- _To do_: Copy every record that appears below, exactly as it stands.

- _Source records_:

+--

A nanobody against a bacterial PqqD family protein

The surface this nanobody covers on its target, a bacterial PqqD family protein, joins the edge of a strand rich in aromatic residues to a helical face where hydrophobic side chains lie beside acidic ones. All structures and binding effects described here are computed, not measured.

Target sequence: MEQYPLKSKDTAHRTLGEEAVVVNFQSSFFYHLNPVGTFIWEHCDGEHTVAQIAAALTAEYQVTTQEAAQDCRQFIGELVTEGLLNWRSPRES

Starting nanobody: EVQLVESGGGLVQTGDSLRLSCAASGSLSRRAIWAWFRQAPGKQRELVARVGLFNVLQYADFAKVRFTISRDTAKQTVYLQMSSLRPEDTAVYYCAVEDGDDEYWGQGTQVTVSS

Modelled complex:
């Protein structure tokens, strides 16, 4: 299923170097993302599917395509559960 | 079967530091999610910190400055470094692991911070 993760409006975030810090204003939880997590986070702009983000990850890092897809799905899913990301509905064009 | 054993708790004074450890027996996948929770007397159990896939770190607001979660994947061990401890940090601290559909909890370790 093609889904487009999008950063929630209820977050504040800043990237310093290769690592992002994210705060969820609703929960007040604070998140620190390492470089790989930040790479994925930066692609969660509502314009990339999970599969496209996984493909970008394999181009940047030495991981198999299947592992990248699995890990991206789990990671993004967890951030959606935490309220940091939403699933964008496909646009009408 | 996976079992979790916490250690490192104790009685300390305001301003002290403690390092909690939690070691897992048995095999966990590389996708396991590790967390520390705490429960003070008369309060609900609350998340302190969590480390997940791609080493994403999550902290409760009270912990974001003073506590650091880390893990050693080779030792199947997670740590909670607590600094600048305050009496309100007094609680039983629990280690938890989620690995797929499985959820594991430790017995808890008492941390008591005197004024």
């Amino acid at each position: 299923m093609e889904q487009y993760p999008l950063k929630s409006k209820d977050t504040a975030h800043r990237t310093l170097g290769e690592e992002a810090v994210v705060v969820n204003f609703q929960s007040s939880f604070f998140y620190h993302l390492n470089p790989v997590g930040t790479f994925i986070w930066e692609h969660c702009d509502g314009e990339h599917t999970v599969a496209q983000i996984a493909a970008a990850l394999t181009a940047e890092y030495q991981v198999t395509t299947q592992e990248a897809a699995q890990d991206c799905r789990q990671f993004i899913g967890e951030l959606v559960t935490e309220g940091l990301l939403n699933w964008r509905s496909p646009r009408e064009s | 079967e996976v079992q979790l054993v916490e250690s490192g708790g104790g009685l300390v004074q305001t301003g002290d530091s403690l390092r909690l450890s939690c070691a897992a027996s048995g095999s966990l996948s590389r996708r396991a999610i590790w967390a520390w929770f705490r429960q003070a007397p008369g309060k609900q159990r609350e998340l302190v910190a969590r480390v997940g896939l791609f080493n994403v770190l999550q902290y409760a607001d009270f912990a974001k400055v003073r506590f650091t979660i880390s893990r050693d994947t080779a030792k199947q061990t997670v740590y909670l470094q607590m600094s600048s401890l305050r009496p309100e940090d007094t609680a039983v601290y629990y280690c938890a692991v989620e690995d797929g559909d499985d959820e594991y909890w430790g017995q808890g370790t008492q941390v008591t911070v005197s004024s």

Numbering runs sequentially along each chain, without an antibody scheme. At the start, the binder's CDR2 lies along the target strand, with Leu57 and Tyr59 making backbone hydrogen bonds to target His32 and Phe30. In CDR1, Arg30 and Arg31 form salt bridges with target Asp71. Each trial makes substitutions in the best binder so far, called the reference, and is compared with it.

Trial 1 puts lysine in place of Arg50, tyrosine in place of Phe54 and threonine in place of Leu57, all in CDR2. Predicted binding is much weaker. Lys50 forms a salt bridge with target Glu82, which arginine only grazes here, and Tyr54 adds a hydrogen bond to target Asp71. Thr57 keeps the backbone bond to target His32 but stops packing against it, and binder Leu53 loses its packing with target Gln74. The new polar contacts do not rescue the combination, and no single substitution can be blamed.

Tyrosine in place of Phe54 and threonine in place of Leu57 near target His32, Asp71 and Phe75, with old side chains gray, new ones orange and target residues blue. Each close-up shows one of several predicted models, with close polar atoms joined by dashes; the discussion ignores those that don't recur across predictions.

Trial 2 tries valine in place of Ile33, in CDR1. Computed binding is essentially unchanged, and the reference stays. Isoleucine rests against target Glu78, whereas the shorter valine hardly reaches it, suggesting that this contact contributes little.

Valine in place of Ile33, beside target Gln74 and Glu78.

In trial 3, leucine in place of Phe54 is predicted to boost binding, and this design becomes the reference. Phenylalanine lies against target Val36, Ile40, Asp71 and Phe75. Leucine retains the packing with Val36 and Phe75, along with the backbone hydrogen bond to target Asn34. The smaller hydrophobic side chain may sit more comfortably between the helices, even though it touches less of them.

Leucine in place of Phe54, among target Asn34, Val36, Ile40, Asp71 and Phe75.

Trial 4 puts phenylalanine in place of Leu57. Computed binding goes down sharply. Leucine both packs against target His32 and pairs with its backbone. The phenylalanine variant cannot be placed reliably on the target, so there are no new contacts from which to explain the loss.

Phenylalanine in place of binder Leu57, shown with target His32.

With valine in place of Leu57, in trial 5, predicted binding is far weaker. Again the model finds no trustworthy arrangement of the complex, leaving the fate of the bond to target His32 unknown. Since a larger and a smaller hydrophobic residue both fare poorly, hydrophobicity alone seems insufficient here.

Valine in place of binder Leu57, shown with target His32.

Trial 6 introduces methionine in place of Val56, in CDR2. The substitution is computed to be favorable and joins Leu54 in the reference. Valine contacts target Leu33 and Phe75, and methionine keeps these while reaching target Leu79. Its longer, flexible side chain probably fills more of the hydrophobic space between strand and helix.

+--

- _Solution to the exercise_:
A nanobody against a bacterial PqqD family protein

The surface this nanobody covers on its target, a bacterial PqqD family protein, joins the edge of a strand rich in aromatic residues to a helical face where hydrophobic side chains lie beside acidic ones. All structures and binding effects described here are computed, not measured.

Target sequence: MEQYPLKSKDTAHRTLGEEAVVVNFQSSFFYHLNPVGTFIWEHCDGEHTVAQIAAALTAEYQVTTQEAAQDCRQFIGELVTEGLLNWRSPRES

Starting nanobody: EVQLVESGGGLVQTGDSLRLSCAASGSLSRRAIWAWFRQAPGKQRELVARVGLFNVLQYADFAKVRFTISRDTAKQTVYLQMSSLRPEDTAVYYCAVEDGDDEYWGQGTQVTVSS

Modelled complex:
């Protein structure tokens, strides 16, 4: 299923170097993302599917395509559960 | 079967530091999610910190400055470094692991911070 993760409006975030810090204003939880997590986070702009983000990850890092897809799905899913990301509905064009 | 054993708790004074450890027996996948929770007397159990896939770190607001979660994947061990401890940090601290559909909890370790 093609889904487009999008950063929630209820977050504040800043990237310093290769690592992002994210705060969820609703929960007040604070998140620190390492470089790989930040790479994925930066692609969660509502314009990339999970599969496209996984493909970008394999181009940047030495991981198999299947592992990248699995890990991206789990990671993004967890951030959606935490309220940091939403699933964008496909646009009408 | 996976079992979790916490250690490192104790009685300390305001301003002290403690390092909690939690070691897992048995095999966990590389996708396991590790967390520390705490429960003070008369309060609900609350998340302190969590480390997940791609080493994403999550902290409760009270912990974001003073506590650091880390893990050693080779030792199947997670740590909670607590600094600048305050009496309100007094609680039983629990280690938890989620690995797929499985959820594991430790017995808890008492941390008591005197004024």
């Amino acid at each position: 299923m093609e889904q487009y993760p999008l950063k929630s409006k209820d977050t504040a975030h800043r990237t310093l170097g290769e690592e992002a810090v994210v705060v969820n204003f609703q929960s007040s939880f604070f998140y620190h993302l390492n470089p790989v997590g930040t790479f994925i986070w930066e692609h969660c702009d509502g314009e990339h599917t999970v599969a496209q983000i996984a493909a970008a990850l394999t181009a940047e890092y030495q991981v198999t395509t299947q592992e990248a897809a699995q890990d991206c799905r789990q990671f993004i899913g967890e951030l959606v559960t935490e309220g940091l990301l939403n699933w964008r509905s496909p646009r009408e064009s | 079967e996976v079992q979790l054993v916490e250690s490192g708790g104790g009685l300390v004074q305001t301003g002290d530091s403690l390092r909690l450890s939690c070691a897992a027996s048995g095999s966990l996948s590389r996708r396991a999610i590790w967390a520390w929770f705490r429960q003070a007397p008369g309060k609900q159990r609350e998340l302190v910190a969590r480390v997940g896939l791609f080493n994403v770190l999550q902290y409760a607001d009270f912990a974001k400055v003073r506590f650091t979660i880390s893990r050693d994947t080779a030792k199947q061990t997670v740590y909670l470094q607590m600094s600048s401890l305050r009496p309100e940090d007094t609680a039983v601290y629990y280690c938890a692991v989620e690995d797929g559909d499985d959820e594991y909890w430790g017995q808890g370790t008492q941390v008591t911070v005197s004024s």

Numbering runs sequentially along each chain, without an antibody scheme. At the start, the binder's CDR2 lies along the target strand, with Leu57 and Tyr59 making backbone hydrogen bonds to target His32 and Phe30. In CDR1, Arg30 and Arg31 form salt bridges with target Asp71. Each trial makes substitutions in the best binder so far, called the reference, and is compared with it.

Trial 1 puts lysine in place of Arg50, tyrosine in place of Phe54 and threonine in place of Leu57, all in CDR2. Predicted binding is much weaker. Lys50 forms a salt bridge with target Glu82, which arginine only grazes here, and Tyr54 adds a hydrogen bond to target Asp71. Thr57 keeps the backbone bond to target His32 but stops packing against it, and binder Leu53 loses its packing with target Gln74. The new polar contacts do not rescue the combination, and no single substitution can be blamed.

Tyrosine in place of Phe54 and threonine in place of Leu57 near target His32, Asp71 and Phe75, with old side chains gray, new ones orange and target residues blue. Each close-up shows one of several predicted models, with close polar atoms joined by dashes; the discussion ignores those that don't recur across predictions.

Trial 2 tries valine in place of Ile33, in CDR1. Computed binding is essentially unchanged, and the reference stays. Isoleucine rests against target Glu78, whereas the shorter valine hardly reaches it, suggesting that this contact contributes little.

Valine in place of Ile33, beside target Gln74 and Glu78.

In trial 3, leucine in place of Phe54 is predicted to boost binding, and this design becomes the reference. Phenylalanine lies against target Val36, Ile40, Asp71 and Phe75. Leucine retains the packing with Val36 and Phe75, along with the backbone hydrogen bond to target Asn34. The smaller hydrophobic side chain may sit more comfortably between the helices, even though it touches less of them.

Leucine in place of Phe54, among target Asn34, Val36, Ile40, Asp71 and Phe75.

Trial 4 puts phenylalanine in place of Leu57. Computed binding goes down sharply. Leucine both packs against target His32 and pairs with its backbone. The phenylalanine variant cannot be placed reliably on the target, so there are no new contacts from which to explain the loss.

Phenylalanine in place of binder Leu57, shown with target His32.

With valine in place of Leu57, in trial 5, predicted binding is far weaker. Again the model finds no trustworthy arrangement of the complex, leaving the fate of the bond to target His32 unknown. Since a larger and a smaller hydrophobic residue both fare poorly, hydrophobicity alone seems insufficient here.

Valine in place of binder Leu57, shown with target His32.

Trial 6 introduces methionine in place of Val56, in CDR2. The substitution is computed to be favorable and joins Leu54 in the reference. Valine contacts target Leu33 and Phe75, and methionine keeps these while reaching target Leu79. Its longer, flexible side chain probably fills more of the hydrophobic space between strand and helix.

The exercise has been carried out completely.